Ghost

Ghosts aren’t people. I don’t know if people have souls, but if they do, I’ve never seen one. All I see are ghosts. People’s emotions leave after-images of that person’s thoughts and feelings that hang around until they’re scrubbed out and diluted beyond recognition by the next person to come along. Sometimes, the faint echoes gather in the quiet spaces, and if they’re similar enough they reinforce each other. You get a place with a kind of pre-built aura, somewhere that just feels nice to hang around, or always gives you a chill down to the bottom of your stomach.
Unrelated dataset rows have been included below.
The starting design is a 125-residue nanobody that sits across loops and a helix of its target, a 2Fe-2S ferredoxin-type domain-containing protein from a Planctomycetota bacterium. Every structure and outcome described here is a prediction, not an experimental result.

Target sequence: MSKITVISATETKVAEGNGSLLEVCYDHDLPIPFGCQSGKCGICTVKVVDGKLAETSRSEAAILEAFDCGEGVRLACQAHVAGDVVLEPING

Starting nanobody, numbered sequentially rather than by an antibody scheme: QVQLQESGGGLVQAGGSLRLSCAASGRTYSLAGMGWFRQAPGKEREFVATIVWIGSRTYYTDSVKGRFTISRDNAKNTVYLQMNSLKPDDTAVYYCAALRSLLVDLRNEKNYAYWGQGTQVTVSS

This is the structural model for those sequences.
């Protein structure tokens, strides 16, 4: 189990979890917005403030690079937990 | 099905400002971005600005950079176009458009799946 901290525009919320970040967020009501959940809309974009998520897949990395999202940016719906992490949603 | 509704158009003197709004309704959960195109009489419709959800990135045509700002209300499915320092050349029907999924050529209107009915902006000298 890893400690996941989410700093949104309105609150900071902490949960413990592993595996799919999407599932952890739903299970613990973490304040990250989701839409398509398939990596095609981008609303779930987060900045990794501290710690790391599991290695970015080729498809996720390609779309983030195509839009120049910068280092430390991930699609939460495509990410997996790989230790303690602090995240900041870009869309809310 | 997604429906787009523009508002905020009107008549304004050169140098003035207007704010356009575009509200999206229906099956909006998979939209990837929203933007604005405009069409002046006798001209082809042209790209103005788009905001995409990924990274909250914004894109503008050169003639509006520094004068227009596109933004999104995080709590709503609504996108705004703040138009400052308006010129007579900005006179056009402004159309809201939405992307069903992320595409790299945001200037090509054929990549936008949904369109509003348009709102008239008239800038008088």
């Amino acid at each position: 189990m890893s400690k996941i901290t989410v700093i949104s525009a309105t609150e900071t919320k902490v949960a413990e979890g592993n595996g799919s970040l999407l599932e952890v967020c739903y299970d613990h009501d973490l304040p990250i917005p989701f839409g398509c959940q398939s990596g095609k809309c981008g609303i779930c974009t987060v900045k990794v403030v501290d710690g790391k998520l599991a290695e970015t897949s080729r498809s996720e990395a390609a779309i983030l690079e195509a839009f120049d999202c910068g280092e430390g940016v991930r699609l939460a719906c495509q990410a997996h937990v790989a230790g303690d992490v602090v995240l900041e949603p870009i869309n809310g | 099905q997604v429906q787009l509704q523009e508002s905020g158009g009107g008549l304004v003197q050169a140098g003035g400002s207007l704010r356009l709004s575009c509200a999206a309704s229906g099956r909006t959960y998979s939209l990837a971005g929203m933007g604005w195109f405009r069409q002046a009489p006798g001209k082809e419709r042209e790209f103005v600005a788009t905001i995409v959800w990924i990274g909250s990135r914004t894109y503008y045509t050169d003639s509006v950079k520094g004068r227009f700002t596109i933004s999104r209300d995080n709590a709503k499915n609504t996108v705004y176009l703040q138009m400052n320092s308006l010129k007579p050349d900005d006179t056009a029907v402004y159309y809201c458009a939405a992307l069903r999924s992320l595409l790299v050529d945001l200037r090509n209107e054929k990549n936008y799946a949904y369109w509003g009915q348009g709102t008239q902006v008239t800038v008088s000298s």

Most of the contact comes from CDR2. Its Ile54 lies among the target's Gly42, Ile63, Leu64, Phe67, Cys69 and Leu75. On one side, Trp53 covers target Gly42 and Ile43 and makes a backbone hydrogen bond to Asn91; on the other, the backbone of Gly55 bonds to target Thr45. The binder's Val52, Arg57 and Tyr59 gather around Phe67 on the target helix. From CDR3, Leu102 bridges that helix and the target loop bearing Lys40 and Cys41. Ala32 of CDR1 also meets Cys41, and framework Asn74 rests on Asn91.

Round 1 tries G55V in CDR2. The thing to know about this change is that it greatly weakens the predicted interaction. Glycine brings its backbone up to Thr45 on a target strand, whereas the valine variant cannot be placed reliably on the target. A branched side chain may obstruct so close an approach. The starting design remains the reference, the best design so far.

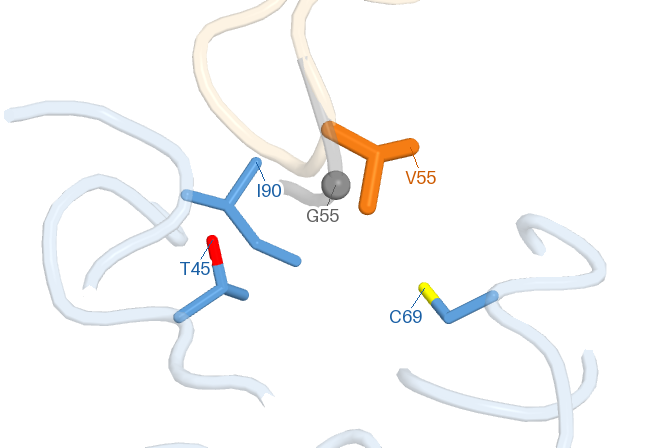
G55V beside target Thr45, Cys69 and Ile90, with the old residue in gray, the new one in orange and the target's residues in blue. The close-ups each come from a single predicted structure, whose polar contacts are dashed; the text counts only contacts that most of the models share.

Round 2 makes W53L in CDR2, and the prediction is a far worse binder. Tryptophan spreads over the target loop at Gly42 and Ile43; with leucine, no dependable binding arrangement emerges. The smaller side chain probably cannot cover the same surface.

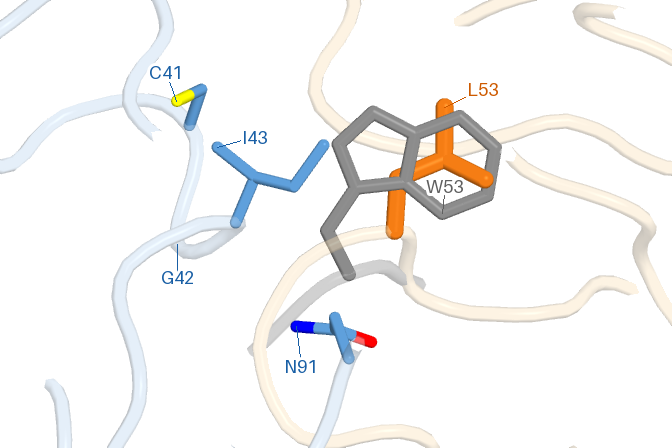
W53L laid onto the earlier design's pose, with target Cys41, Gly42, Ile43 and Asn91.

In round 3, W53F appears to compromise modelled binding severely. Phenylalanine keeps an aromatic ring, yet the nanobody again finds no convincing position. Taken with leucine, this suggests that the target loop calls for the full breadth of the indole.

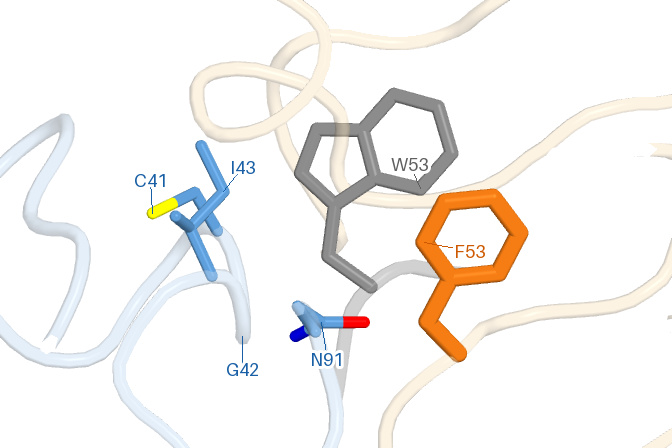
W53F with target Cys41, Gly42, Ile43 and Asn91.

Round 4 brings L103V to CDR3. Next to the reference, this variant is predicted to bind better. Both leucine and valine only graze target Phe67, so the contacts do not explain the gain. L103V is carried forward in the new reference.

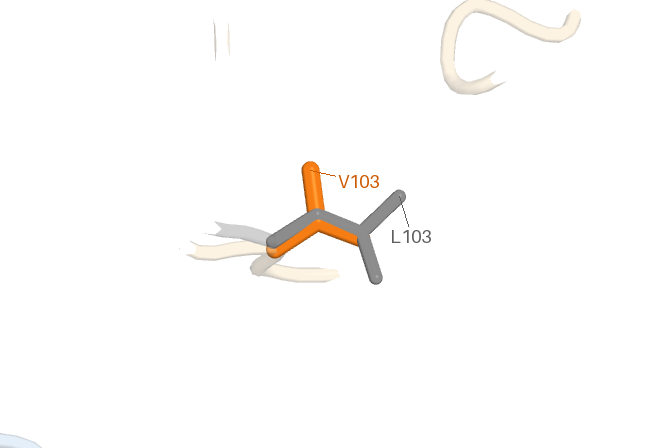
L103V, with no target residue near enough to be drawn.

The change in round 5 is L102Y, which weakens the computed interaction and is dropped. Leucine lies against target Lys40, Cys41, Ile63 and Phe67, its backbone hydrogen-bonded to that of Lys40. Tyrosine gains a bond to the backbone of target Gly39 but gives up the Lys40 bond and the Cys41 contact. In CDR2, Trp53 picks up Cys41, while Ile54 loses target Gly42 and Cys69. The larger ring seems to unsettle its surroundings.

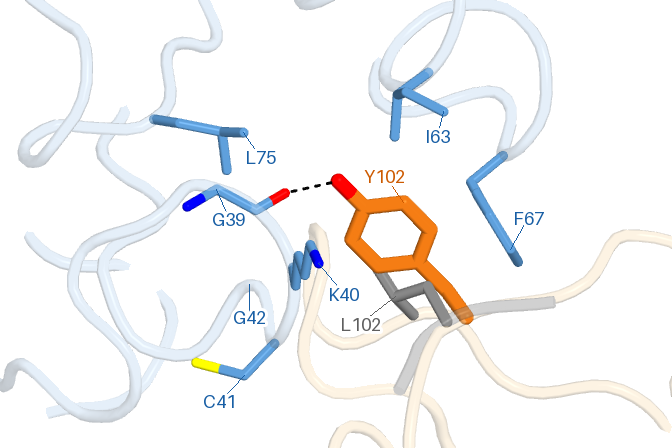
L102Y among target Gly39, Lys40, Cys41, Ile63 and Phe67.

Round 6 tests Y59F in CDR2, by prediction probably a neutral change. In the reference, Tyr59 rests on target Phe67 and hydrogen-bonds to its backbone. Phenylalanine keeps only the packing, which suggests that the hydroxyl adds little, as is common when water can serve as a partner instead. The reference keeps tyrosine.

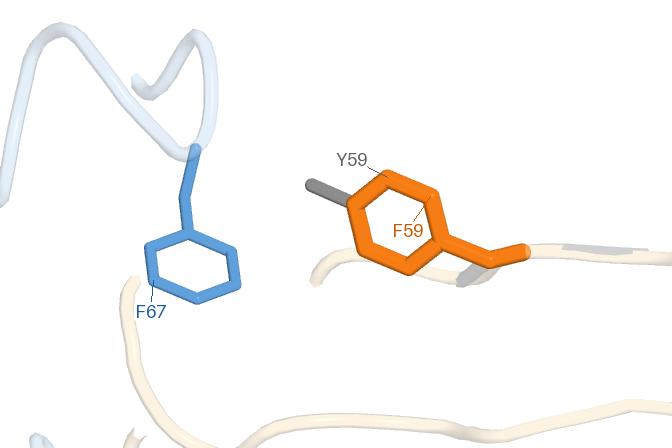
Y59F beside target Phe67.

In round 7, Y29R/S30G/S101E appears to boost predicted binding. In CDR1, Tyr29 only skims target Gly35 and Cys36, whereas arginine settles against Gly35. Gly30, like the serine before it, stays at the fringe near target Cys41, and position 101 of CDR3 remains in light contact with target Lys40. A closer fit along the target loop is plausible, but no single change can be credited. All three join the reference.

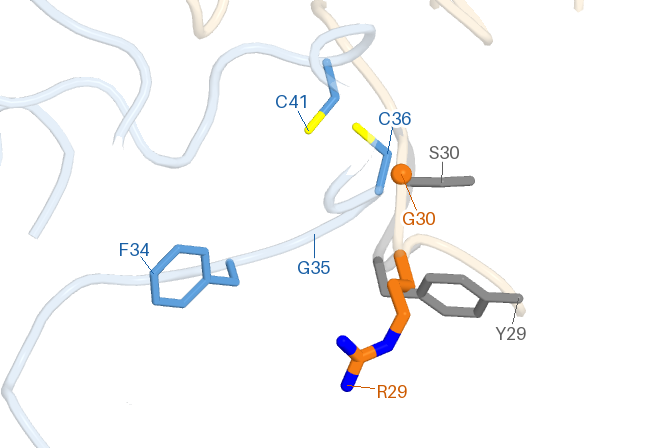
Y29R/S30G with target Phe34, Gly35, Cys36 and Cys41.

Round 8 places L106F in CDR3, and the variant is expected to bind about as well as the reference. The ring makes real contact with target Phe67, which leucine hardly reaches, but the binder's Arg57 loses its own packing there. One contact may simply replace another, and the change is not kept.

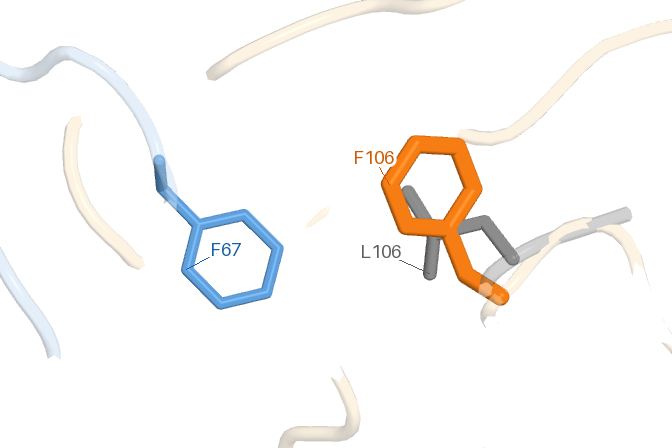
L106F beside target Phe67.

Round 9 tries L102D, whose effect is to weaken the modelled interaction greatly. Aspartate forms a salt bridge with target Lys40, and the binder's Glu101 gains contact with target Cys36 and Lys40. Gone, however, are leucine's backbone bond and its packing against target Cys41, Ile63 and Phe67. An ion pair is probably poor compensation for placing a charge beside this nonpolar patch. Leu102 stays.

But if something happened that was so horrible, or traumatic, or scarring that it’d be beyond most people’s frame of reference? Instead of an echo, you get a scream. Instead of an after-image, you get a tapestry of something that no-one would ever want to see or feel or hear ever, ever again.
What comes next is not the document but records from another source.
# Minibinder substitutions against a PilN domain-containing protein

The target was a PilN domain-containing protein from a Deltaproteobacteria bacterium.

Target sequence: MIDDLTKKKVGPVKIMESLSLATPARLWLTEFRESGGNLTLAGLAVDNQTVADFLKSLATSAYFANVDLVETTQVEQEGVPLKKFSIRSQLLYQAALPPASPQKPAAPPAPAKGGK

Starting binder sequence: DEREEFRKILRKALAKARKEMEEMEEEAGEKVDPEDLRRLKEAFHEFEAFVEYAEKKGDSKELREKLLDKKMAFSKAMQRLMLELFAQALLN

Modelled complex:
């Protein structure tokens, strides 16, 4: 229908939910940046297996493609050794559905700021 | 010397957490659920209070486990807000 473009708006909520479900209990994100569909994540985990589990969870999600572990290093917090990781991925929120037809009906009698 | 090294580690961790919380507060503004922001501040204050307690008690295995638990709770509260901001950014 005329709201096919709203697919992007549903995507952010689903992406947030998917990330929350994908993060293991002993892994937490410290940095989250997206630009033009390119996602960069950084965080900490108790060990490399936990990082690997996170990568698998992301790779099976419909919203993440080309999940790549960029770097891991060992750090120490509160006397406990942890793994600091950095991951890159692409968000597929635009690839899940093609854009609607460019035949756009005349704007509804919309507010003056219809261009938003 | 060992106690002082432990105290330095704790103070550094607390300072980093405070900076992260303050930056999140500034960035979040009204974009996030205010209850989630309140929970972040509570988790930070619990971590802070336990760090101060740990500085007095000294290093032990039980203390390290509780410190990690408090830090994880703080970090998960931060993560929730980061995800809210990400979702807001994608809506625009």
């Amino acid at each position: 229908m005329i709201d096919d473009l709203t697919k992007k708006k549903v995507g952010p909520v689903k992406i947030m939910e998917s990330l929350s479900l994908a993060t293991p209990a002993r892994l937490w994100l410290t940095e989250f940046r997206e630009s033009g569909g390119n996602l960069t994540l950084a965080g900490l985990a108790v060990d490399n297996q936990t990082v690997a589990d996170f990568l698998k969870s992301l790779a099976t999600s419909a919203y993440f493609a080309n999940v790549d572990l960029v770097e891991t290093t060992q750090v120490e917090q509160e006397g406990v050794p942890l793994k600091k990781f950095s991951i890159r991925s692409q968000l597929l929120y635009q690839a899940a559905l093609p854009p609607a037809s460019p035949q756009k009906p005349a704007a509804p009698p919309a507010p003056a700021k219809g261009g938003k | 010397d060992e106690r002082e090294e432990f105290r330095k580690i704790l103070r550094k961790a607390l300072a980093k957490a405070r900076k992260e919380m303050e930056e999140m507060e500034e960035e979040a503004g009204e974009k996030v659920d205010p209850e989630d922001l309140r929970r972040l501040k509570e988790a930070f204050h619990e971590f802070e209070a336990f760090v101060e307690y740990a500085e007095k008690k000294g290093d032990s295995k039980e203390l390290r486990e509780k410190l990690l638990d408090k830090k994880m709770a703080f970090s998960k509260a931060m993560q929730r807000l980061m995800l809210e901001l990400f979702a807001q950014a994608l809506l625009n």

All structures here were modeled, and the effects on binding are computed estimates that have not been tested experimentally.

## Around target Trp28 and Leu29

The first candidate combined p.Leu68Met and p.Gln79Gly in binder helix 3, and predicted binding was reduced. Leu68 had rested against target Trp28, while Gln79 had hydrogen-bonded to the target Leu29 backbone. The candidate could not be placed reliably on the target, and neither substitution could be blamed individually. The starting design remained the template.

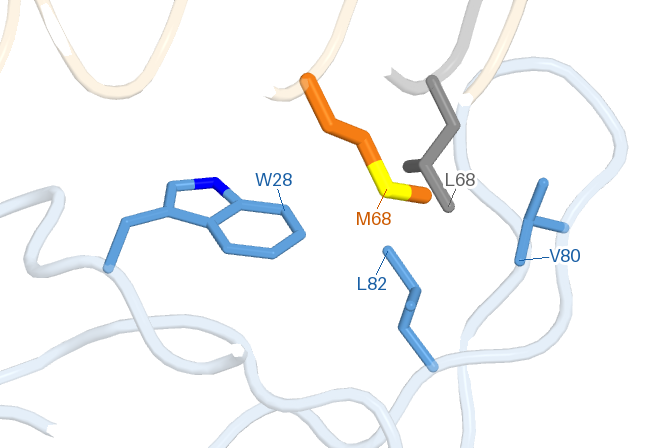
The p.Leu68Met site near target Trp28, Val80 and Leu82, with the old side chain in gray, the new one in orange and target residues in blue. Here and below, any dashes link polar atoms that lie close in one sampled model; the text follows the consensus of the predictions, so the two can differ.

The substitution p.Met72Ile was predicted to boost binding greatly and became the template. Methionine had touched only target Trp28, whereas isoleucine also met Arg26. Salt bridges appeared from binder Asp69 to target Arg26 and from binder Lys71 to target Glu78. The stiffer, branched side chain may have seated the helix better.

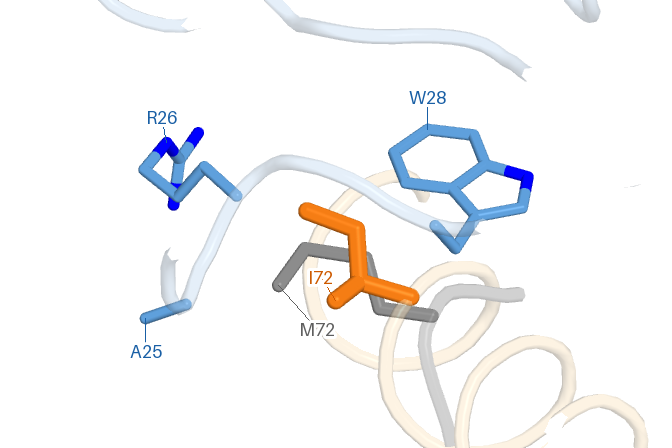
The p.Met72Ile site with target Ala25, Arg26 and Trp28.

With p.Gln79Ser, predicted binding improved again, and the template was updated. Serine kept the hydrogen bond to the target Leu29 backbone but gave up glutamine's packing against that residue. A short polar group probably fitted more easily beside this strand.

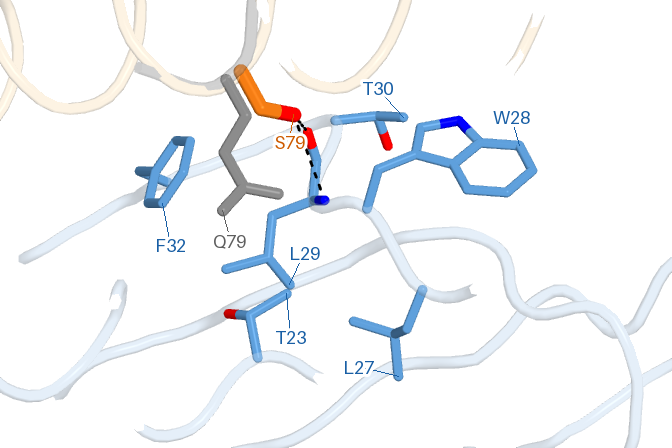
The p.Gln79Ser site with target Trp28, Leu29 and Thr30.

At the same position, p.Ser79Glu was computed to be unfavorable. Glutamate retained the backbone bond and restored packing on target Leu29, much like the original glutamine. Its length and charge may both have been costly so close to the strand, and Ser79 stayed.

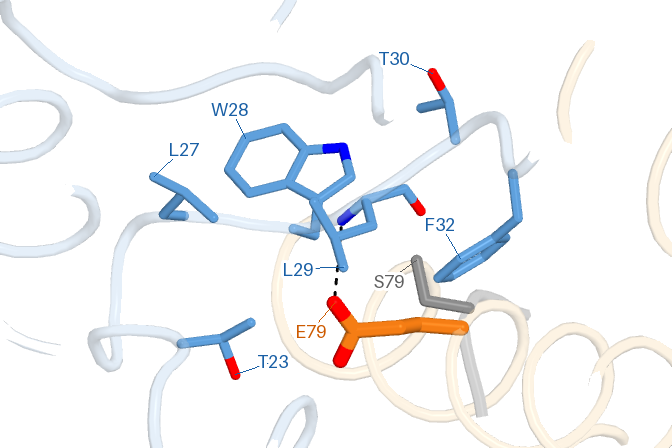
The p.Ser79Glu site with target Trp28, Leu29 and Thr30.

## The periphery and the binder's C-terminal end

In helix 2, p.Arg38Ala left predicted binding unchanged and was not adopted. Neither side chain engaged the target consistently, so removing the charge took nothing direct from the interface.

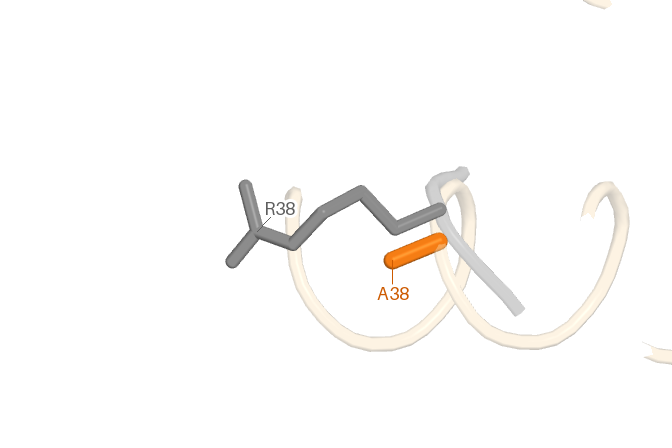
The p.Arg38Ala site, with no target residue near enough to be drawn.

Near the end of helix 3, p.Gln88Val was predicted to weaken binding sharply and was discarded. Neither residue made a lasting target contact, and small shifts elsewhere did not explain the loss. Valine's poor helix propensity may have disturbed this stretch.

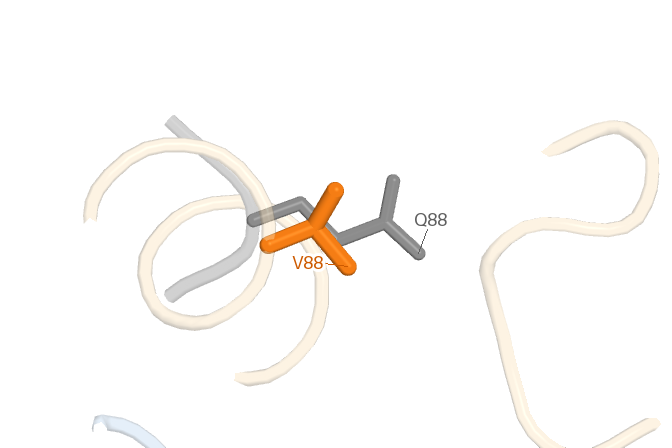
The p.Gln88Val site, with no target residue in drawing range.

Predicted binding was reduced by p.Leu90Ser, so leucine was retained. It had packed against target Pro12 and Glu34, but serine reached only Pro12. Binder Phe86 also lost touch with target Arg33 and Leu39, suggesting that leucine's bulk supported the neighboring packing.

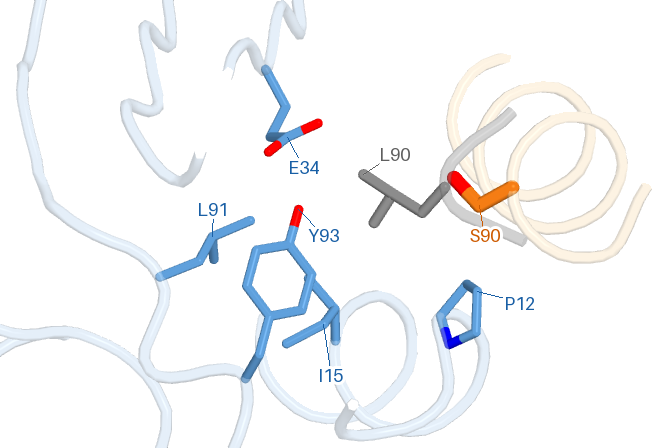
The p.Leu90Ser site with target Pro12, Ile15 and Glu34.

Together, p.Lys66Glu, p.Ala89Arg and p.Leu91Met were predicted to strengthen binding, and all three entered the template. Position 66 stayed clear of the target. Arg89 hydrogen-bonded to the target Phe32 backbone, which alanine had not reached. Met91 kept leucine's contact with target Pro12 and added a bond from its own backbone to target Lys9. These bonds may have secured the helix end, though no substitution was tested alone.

Ghosts like this aren’t that person back from the dead. It might have a little glimmer of their personality, at its darkest and most fractured, but it’s caught in the loop of the event that created it. It’s a snapshot of who they were at that exact, terrible moment, I think, but not something you could have a conversation with.

Most people aren’t set up to perceive them properly, can’t see them and hear them directly. So you wind up with a subliminal playback of what happened, still a whisper in the back of your mind. Most of them just get smudged out by the sheer psychic weight of people with their daily lives and their normal, sane thoughts. But for some, a whisper is all it takes to push them over the edge. A wife-beater grabs a kitchen knife in a particularly bad episode, a schizophrenic goes for the baseball bat he’s hid under his bed, the little kid decides playing with daddy’s gun would just be super-cool —

With a little reinforcement, a whisper turns into a shout. More snapshots are added to the collage of misery and hate. Something begins to stir.